=== Task description ===
From the entries underneath, give the number of lines holding the word "pose", without any other words.

___ Given records ___

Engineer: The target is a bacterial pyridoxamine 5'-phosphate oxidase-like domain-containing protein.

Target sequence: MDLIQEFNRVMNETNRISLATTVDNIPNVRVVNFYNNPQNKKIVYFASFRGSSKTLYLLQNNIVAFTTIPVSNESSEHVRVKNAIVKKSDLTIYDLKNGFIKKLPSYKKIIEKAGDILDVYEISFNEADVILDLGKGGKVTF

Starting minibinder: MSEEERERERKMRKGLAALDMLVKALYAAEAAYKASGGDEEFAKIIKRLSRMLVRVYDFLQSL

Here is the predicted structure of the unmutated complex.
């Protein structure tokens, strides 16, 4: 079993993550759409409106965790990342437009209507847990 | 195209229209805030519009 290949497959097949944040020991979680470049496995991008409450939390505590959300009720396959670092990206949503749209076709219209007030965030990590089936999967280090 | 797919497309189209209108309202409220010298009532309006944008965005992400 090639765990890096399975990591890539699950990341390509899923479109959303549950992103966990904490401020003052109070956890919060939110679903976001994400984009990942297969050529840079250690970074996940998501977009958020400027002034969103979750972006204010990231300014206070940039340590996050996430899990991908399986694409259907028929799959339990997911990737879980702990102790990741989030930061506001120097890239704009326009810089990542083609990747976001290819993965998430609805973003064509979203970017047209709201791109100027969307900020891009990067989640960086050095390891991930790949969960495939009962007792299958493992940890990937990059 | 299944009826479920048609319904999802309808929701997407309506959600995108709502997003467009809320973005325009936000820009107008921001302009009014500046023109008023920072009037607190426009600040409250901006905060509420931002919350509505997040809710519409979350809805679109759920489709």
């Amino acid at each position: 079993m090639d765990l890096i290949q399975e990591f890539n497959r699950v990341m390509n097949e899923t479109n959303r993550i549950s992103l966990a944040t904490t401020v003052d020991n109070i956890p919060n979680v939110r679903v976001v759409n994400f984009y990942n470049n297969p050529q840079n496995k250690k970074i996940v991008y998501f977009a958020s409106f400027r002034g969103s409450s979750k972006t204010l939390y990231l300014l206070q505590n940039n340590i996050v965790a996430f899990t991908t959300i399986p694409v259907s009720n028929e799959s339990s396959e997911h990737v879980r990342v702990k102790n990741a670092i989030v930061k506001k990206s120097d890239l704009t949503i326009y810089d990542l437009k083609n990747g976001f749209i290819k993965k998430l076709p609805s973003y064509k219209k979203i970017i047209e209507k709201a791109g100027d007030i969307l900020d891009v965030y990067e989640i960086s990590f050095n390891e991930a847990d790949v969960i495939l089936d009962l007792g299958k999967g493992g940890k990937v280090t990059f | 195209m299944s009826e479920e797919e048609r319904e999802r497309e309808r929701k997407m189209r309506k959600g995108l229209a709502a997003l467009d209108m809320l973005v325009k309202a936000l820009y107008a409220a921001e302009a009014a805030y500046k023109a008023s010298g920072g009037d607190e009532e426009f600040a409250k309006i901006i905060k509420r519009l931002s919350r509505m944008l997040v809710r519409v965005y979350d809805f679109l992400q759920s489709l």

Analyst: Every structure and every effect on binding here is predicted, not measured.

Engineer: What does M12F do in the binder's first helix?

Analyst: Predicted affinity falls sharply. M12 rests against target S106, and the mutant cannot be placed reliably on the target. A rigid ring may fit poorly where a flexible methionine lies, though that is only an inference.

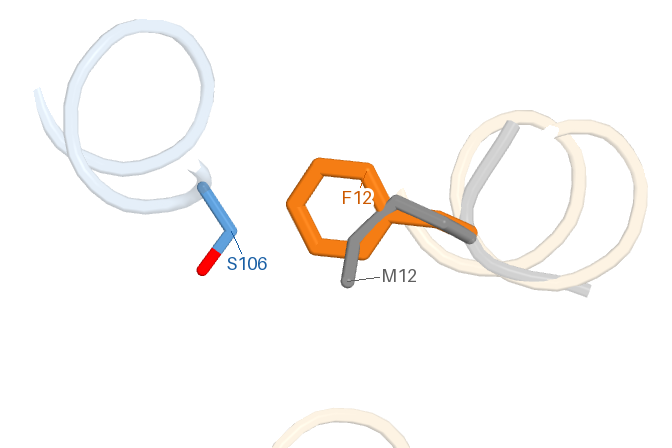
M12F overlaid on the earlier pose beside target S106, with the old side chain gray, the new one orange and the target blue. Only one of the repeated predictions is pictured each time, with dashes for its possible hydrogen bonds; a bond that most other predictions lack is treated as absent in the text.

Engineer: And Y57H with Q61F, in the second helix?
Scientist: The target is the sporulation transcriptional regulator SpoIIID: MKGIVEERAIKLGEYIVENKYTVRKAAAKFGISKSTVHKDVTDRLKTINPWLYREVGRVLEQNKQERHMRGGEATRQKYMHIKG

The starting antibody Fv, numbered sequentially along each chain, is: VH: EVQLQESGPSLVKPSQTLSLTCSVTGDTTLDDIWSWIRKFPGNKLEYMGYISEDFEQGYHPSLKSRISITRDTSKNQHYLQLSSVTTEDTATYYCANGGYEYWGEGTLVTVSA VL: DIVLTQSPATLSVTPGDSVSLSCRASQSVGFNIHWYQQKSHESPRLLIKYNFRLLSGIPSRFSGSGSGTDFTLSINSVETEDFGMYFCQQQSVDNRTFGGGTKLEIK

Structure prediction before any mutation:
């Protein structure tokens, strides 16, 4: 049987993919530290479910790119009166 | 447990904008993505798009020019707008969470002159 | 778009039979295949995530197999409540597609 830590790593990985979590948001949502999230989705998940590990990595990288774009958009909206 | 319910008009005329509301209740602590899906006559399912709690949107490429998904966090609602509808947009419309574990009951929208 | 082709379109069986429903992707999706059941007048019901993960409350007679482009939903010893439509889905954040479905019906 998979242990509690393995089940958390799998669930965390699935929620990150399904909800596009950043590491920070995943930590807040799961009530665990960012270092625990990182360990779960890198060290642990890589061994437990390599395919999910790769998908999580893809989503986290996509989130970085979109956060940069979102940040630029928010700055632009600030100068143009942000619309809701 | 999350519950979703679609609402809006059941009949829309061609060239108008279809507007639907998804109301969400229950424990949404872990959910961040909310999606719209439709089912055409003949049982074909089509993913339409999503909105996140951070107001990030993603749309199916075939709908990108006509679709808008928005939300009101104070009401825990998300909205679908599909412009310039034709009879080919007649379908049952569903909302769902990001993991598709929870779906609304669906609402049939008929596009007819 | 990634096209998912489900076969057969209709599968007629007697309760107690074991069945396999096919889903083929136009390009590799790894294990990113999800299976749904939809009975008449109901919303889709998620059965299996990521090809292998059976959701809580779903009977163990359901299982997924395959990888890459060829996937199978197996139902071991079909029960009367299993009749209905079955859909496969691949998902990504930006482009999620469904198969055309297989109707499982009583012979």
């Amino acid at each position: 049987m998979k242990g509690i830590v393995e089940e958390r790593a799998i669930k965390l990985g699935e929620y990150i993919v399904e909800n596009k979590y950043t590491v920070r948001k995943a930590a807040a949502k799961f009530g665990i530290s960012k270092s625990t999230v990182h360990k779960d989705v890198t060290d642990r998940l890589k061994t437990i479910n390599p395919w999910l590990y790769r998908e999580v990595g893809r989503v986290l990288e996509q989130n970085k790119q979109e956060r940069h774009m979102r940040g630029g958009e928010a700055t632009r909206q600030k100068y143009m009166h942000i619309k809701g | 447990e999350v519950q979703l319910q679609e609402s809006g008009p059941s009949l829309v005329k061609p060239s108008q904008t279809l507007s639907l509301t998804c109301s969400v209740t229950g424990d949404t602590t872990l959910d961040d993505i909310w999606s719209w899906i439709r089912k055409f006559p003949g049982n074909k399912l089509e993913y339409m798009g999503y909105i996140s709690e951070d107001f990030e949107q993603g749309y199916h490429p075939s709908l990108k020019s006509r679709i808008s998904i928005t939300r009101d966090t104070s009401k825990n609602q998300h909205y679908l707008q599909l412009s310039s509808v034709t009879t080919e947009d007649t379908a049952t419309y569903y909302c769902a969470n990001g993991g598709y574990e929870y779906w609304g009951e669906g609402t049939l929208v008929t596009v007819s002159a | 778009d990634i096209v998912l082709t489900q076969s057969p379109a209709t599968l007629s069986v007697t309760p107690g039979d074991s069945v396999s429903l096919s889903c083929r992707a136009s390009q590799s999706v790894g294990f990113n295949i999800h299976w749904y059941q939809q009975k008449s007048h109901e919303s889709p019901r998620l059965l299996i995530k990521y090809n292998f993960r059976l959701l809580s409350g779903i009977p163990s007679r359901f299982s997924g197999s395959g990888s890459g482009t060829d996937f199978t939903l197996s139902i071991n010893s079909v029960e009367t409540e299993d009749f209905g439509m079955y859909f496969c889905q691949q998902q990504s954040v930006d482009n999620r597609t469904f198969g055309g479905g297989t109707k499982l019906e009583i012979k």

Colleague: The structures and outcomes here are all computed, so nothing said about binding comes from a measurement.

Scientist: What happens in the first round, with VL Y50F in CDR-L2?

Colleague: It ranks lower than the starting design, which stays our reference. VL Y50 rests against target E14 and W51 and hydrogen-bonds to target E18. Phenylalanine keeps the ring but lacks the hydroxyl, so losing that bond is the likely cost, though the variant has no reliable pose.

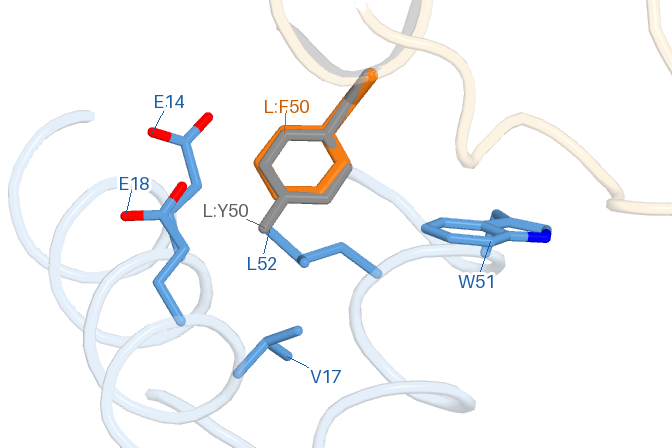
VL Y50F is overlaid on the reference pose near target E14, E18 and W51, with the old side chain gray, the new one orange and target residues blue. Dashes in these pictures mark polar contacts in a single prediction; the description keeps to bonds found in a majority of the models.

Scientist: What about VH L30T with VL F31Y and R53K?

___

=== Expected answer ===
3